Beach in Bali, Indonesia

Pandawa Beach (or Pandava Beach, Pantai Pandawa; ᬧᬲᬶᬄ​ᬧᬵᬡ᭄ᬟᬯ) is located at Badung – South Kuta tourist region and one of the many beaches in Bali. In the past, this beach is well known to be one of the regions secret beaches because of the location behind a mountainous area that secluded its location to the unknown. Pandawa beach is surrounded by two cliffs with one of them, carved into the cliff face the statues of the Pandavas and the Kunti goddess. The six statues from top to bottom are Kunti, Yudhishthira, Bhima, Arjuna, Nakula, and Sahadeva.

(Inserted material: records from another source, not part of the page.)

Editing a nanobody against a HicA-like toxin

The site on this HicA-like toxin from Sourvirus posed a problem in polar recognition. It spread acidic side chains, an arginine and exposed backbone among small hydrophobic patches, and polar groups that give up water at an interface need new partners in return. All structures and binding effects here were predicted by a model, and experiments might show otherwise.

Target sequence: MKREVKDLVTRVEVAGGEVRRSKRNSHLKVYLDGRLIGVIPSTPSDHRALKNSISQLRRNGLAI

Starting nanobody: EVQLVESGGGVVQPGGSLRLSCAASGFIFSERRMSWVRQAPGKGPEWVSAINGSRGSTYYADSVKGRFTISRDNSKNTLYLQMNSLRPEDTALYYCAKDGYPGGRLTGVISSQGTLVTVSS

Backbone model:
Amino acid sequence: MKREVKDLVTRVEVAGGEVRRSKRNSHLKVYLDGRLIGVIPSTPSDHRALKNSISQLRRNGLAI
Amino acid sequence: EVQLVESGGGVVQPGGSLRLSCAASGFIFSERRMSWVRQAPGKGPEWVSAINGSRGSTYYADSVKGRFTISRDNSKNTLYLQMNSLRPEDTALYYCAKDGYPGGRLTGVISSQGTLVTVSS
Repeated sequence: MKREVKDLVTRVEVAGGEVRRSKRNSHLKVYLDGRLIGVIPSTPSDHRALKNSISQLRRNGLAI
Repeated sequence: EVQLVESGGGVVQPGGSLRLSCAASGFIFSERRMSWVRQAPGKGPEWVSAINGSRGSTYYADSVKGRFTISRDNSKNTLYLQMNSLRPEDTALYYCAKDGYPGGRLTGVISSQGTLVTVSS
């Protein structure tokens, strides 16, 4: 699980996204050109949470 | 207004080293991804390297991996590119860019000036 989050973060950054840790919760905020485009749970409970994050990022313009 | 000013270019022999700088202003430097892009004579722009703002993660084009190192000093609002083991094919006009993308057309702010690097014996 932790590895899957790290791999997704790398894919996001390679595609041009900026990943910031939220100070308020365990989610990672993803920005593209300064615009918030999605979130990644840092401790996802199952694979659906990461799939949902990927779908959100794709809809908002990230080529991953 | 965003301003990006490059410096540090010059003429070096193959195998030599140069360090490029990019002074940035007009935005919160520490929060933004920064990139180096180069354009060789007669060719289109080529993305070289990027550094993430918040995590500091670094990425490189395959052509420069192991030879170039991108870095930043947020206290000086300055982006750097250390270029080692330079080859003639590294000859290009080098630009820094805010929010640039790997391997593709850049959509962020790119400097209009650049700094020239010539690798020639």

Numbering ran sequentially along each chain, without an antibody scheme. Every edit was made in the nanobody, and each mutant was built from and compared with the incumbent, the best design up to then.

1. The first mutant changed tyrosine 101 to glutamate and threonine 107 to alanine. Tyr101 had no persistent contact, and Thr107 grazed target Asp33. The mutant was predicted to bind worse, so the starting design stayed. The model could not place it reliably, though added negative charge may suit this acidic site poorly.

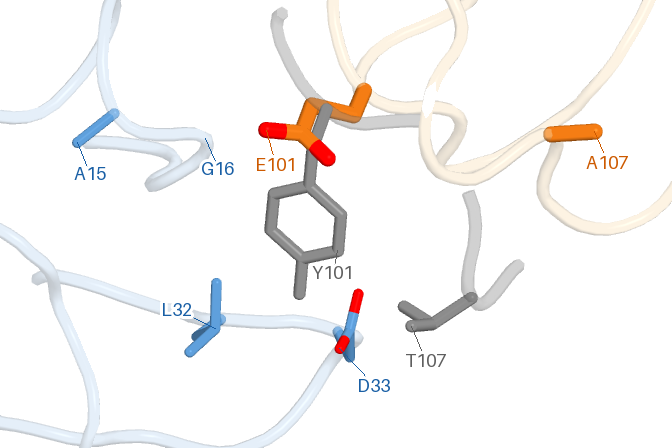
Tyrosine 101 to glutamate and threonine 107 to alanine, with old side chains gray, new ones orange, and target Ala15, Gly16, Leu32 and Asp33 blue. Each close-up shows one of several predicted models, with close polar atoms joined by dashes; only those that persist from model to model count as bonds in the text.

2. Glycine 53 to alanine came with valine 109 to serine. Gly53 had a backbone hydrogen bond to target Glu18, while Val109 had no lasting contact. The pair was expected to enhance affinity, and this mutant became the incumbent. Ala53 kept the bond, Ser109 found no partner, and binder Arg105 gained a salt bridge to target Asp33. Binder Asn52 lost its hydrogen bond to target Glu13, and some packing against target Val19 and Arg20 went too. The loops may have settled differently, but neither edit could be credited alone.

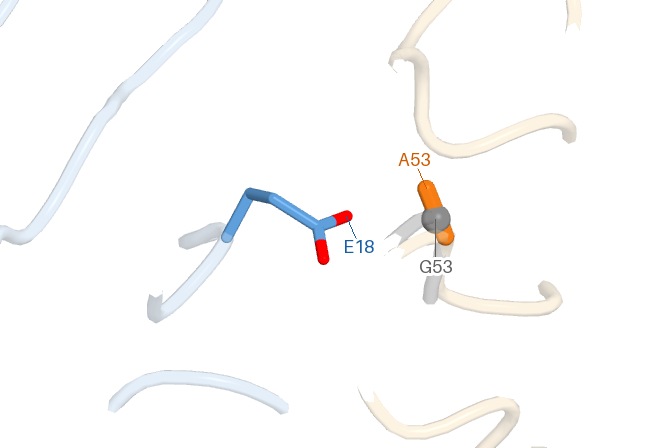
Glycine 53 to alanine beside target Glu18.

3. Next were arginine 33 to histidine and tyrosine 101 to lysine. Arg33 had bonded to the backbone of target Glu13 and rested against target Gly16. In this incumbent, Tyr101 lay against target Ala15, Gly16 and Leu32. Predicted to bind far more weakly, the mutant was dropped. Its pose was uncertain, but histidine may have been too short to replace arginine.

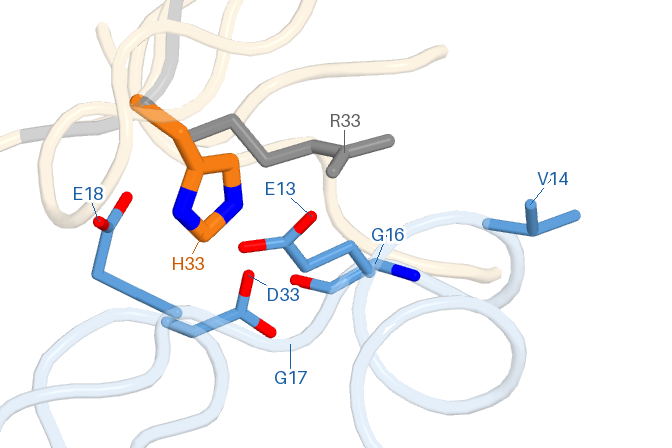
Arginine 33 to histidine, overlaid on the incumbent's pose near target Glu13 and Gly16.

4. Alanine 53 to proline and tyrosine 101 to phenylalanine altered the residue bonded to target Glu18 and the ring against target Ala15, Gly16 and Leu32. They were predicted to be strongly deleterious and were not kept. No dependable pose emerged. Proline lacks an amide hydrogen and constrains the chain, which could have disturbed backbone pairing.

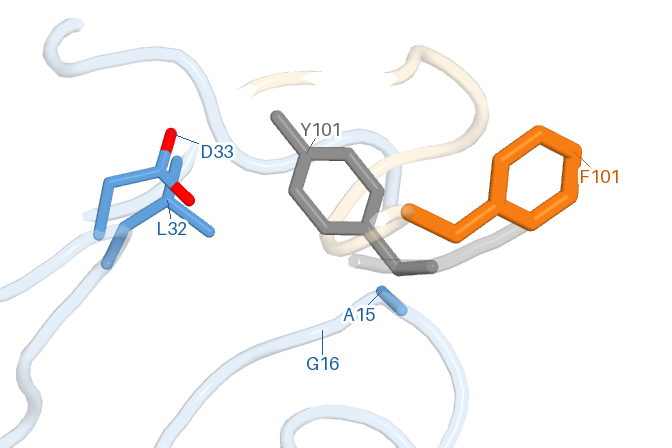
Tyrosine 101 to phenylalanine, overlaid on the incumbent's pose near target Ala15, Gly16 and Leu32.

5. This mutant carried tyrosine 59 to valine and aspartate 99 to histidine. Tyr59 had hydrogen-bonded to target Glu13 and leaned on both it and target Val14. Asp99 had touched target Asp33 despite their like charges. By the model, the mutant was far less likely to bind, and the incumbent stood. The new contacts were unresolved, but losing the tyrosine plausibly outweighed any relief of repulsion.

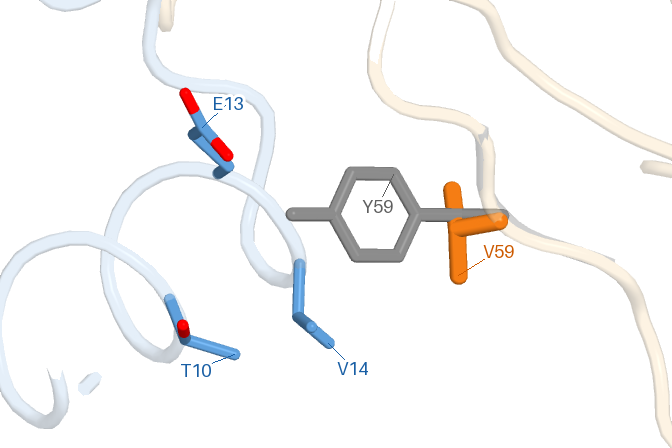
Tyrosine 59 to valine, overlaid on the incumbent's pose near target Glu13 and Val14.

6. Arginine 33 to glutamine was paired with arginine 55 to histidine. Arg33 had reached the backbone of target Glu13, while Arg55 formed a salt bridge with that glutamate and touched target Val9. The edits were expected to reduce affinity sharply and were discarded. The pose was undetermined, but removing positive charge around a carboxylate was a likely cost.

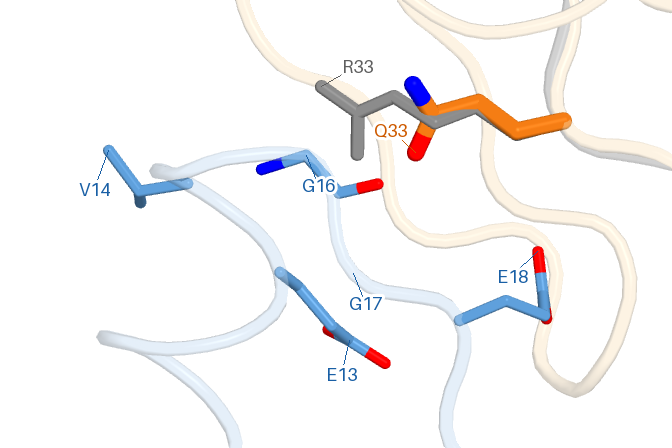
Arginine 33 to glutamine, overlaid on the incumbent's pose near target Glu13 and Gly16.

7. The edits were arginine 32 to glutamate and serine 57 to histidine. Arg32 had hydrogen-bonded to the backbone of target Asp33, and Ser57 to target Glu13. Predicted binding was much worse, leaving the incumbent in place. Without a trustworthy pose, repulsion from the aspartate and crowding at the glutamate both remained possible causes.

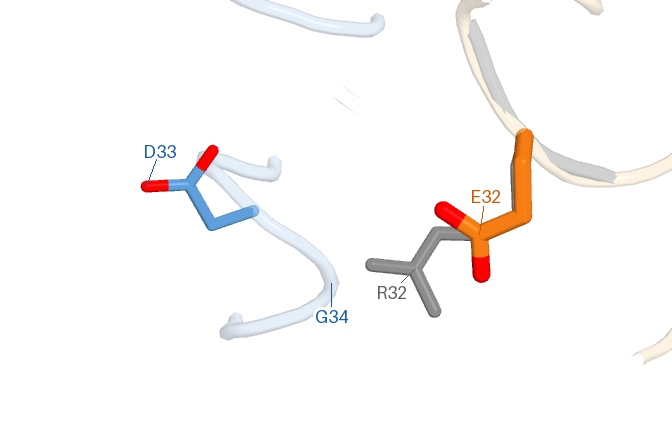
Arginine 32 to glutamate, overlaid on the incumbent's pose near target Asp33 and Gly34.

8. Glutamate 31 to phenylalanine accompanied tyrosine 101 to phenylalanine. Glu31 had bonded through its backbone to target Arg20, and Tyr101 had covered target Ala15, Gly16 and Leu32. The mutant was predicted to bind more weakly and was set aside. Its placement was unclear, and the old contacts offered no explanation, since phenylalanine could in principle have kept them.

The beach is well known as a tourist attraction and its water sport use but it is also known as a seaweed algaculture farm.  It has a shallow long beach face that is suitable for farming seaweed by the locals. Water sports are also a favorite pass time for tourist at the beach. Surfing is not ideal at the beach although many other sports are known to be favored like beach volley, jet skiing, and paragliding from Timbis cliff to the beach.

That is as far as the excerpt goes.